--- Excerpted data ---

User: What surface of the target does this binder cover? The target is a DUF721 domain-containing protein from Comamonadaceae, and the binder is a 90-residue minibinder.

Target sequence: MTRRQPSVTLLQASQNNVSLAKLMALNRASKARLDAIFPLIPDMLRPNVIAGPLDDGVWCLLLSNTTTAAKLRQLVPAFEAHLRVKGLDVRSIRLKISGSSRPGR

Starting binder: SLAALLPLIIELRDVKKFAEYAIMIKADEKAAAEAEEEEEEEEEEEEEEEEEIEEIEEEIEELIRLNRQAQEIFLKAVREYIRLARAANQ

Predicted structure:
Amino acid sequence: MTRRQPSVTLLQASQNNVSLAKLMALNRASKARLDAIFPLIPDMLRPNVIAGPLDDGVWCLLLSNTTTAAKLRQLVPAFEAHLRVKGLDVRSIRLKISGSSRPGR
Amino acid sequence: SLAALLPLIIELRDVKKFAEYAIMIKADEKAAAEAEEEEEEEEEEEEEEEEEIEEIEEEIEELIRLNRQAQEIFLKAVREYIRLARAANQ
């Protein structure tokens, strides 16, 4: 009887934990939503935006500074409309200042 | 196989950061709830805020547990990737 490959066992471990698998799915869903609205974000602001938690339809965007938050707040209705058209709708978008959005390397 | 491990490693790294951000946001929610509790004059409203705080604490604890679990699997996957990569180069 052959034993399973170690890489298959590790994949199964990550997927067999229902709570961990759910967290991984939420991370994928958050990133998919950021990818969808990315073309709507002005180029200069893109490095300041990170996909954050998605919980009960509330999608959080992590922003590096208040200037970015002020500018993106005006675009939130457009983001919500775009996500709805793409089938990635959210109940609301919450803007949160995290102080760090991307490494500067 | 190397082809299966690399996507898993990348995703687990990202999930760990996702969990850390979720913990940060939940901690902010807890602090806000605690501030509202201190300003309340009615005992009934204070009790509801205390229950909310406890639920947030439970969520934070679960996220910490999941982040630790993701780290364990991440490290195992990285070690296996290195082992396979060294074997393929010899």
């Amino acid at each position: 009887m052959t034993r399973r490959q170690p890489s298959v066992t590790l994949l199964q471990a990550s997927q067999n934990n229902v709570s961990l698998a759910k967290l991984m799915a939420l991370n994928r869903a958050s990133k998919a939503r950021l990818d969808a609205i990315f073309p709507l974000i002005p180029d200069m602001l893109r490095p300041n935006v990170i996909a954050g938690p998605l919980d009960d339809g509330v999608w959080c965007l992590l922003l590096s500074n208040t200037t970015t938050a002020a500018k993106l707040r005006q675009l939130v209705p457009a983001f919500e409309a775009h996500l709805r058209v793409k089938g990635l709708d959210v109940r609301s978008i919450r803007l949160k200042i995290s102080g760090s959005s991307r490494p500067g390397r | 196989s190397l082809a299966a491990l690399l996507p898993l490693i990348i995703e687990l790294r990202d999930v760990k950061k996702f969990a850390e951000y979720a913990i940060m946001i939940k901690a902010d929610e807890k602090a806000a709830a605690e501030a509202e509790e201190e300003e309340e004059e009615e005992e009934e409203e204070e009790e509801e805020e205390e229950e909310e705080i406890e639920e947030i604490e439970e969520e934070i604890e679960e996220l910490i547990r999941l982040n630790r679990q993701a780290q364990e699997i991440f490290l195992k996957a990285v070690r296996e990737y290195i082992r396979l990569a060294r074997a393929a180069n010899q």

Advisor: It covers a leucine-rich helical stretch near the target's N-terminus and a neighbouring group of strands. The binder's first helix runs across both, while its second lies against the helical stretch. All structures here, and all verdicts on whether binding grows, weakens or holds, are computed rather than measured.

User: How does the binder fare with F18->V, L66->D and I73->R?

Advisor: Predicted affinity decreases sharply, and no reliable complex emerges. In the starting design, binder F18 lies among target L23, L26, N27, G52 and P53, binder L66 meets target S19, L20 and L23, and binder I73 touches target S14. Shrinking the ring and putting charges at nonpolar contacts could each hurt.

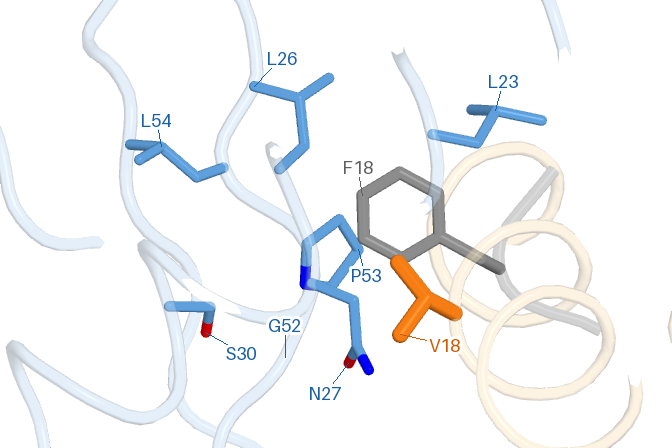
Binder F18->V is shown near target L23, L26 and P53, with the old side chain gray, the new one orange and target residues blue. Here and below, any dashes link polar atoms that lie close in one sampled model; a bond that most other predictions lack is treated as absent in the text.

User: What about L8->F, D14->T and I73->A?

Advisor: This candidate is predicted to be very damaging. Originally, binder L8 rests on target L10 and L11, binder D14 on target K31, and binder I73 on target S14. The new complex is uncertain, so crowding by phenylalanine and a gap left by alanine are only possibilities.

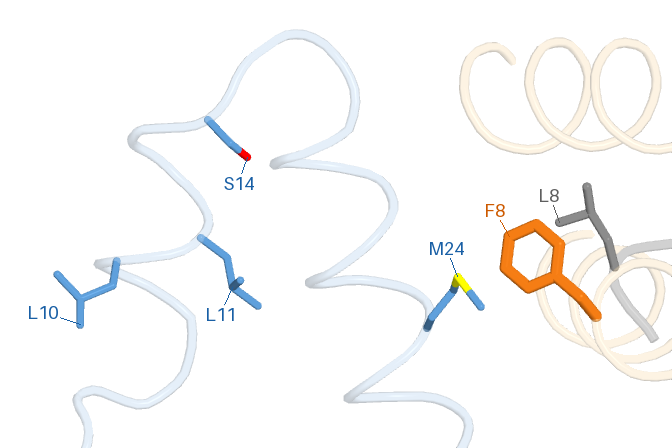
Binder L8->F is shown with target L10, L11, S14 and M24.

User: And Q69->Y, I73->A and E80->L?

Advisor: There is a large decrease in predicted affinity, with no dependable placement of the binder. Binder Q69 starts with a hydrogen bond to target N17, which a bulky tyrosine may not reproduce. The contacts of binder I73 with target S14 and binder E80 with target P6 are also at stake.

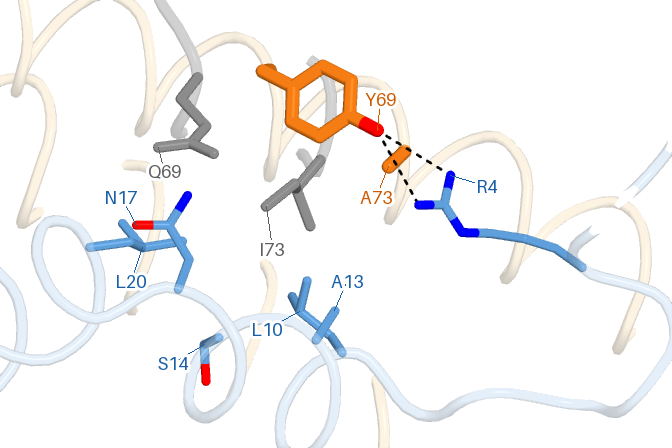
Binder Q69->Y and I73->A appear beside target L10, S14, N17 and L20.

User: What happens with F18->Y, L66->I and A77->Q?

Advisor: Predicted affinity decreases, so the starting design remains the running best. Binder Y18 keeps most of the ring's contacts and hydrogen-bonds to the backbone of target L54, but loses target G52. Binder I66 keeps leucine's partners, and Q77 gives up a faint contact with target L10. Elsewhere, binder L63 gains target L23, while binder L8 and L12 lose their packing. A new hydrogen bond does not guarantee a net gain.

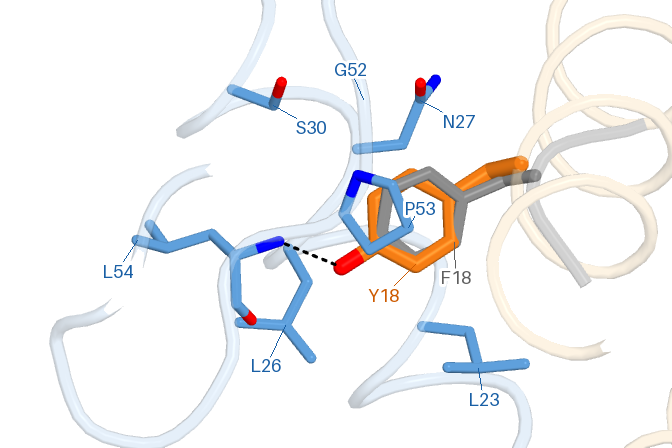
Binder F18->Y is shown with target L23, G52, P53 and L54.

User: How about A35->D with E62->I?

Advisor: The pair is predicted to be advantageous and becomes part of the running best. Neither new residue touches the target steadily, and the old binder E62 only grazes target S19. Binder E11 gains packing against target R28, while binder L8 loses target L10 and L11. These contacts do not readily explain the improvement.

---

▸ **Assignment**
Copy the lines above that hold the word "packing".

▸ **Answer below**
Advisor: Predicted affinity decreases, so the starting design remains the running best. Binder Y18 keeps most of the ring's contacts and hydrogen-bonds to the backbone of target L54, but loses target G52. Binder I66 keeps leucine's partners, and Q77 gives up a faint contact with target L10. Elsewhere, binder L63 gains target L23, while binder L8 and L12 lose their packing. A new hydrogen bond does not guarantee a net gain.
Advisor: The pair is predicted to be advantageous and becomes part of the running best. Neither new residue touches the target steadily, and the old binder E62 only grazes target S19. Binder E11 gains packing against target R28, while binder L8 loses target L10 and L11. These contacts do not readily explain the improvement.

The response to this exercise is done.